Of course, this raises critical questions. How do we develop the skill of pursuing truth accurately but from a slightly different angle or scale? More specifically (given that many of you are reading this review in its electronic format on a website that is broadcasted from a remote server that is part of vast network of servers that facilitates the immensely complex and powerful technological system of the Internet), how do we learn to do this while conscious that we are already thoroughly involved in and shaped by this present technological society?
Reading Jacques Ellul at length may not only be important for understanding the meaning of what Ellul was trying to convey, but the actual practice of reading substantial portions of Ellul’s body of writing could serve as a critical skill in learning to live and think outside of the dominant patterns and tendencies of modern technological society, and thereby maintain a margin of maneuverability to pursue and present the truth of things from an unexpected scale or angle. That is, the practice of reading a single thinker, such as Jacques Ellul, in depth over a long period of time offers a powerful rebuttal to contravening tendencies in society that encourage us to consume increasing amounts of fragmented and fleeting pieces of information. In particular, the patience necessary to read a thinker such as Ellul is a virtue that is decidedly at odds with the virtue of speed that is peddled and pushed on today’s electronic social networks.
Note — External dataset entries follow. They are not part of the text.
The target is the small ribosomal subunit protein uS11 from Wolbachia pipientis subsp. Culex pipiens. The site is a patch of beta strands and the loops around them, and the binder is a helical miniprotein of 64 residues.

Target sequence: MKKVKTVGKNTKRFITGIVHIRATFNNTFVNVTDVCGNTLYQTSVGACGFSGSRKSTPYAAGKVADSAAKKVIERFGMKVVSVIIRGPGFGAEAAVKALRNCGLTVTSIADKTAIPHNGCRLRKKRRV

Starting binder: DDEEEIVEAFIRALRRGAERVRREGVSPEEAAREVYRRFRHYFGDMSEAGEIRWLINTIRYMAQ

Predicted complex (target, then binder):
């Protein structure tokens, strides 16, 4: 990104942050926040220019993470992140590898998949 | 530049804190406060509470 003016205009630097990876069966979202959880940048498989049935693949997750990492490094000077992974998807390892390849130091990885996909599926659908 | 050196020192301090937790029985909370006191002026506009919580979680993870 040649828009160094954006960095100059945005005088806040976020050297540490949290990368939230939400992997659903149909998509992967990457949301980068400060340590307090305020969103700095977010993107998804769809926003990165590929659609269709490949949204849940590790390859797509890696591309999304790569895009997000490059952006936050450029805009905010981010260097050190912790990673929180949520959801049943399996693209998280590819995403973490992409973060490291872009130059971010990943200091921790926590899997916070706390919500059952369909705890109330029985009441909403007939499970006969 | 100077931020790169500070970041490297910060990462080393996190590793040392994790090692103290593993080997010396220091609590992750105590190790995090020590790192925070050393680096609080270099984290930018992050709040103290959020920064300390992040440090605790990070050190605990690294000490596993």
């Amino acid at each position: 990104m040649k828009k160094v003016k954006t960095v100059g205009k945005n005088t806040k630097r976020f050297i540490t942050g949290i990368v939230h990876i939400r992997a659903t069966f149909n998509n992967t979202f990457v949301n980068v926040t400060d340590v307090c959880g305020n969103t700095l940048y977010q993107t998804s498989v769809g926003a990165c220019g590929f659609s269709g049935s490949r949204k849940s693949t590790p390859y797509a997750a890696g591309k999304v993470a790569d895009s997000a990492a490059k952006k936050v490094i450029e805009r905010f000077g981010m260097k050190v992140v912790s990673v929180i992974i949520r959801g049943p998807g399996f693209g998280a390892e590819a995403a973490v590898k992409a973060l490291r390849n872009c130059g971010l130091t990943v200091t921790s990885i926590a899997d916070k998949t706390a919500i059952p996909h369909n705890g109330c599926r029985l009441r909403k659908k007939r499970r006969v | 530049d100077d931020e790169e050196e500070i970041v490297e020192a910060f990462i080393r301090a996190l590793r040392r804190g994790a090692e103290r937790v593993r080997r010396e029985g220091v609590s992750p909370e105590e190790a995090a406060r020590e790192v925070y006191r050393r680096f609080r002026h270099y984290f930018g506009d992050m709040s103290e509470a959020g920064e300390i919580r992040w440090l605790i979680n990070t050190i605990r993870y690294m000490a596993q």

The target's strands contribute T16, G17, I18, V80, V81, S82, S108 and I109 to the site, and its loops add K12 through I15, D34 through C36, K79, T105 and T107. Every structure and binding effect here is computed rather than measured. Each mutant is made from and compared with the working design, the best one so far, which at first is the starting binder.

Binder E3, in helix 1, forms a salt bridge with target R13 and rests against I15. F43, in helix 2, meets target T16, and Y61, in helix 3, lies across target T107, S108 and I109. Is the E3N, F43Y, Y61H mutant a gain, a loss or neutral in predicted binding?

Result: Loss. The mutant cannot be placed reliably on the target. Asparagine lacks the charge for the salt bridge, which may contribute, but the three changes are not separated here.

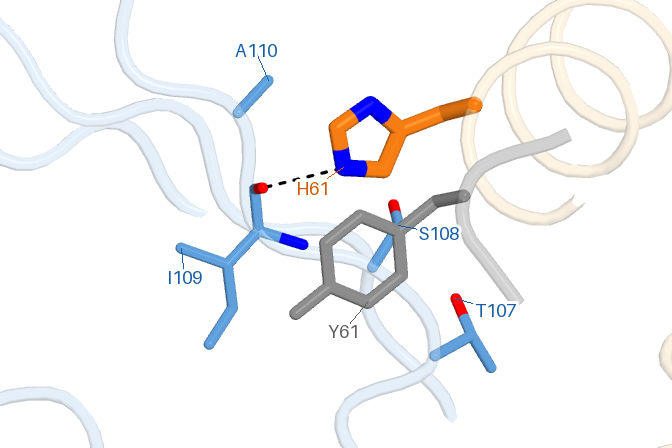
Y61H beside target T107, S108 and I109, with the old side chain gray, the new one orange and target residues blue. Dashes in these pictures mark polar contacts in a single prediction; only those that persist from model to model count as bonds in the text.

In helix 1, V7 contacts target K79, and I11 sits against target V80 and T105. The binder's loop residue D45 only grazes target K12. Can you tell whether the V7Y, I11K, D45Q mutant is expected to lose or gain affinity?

A growing arsenal of digital screens and constant connectivity finds us always standing somewhat removed from this present moment and place, wandering with at least one eye or finger from texts, alerts, notifications, emails, phone calls, or websites, and back again to our dinner conversation with a friend, a family member, a spouse. But the patience cultivated in reading an expansive thinker, such as Ellul, who demands our attention and critical faculties affords a different posture; no longer do we lean back and away, always ready for the next screen, but instead, we learn to lean in to the depth of the human person glimpsed within the text and who strives to establish a dialogue with us across the space of paragraph-long thought, pauses in commas, and silence marked by periods. It seems that precisely from this slightly odd posture of leaning in when everyone else is leaning out and away that we are better positioned to see the truths that exist just beyond the realm of raw facts. That is, we might be better positioned to think in an apocalyptic register, which seems remarkably similar to the traditional posture of prayer.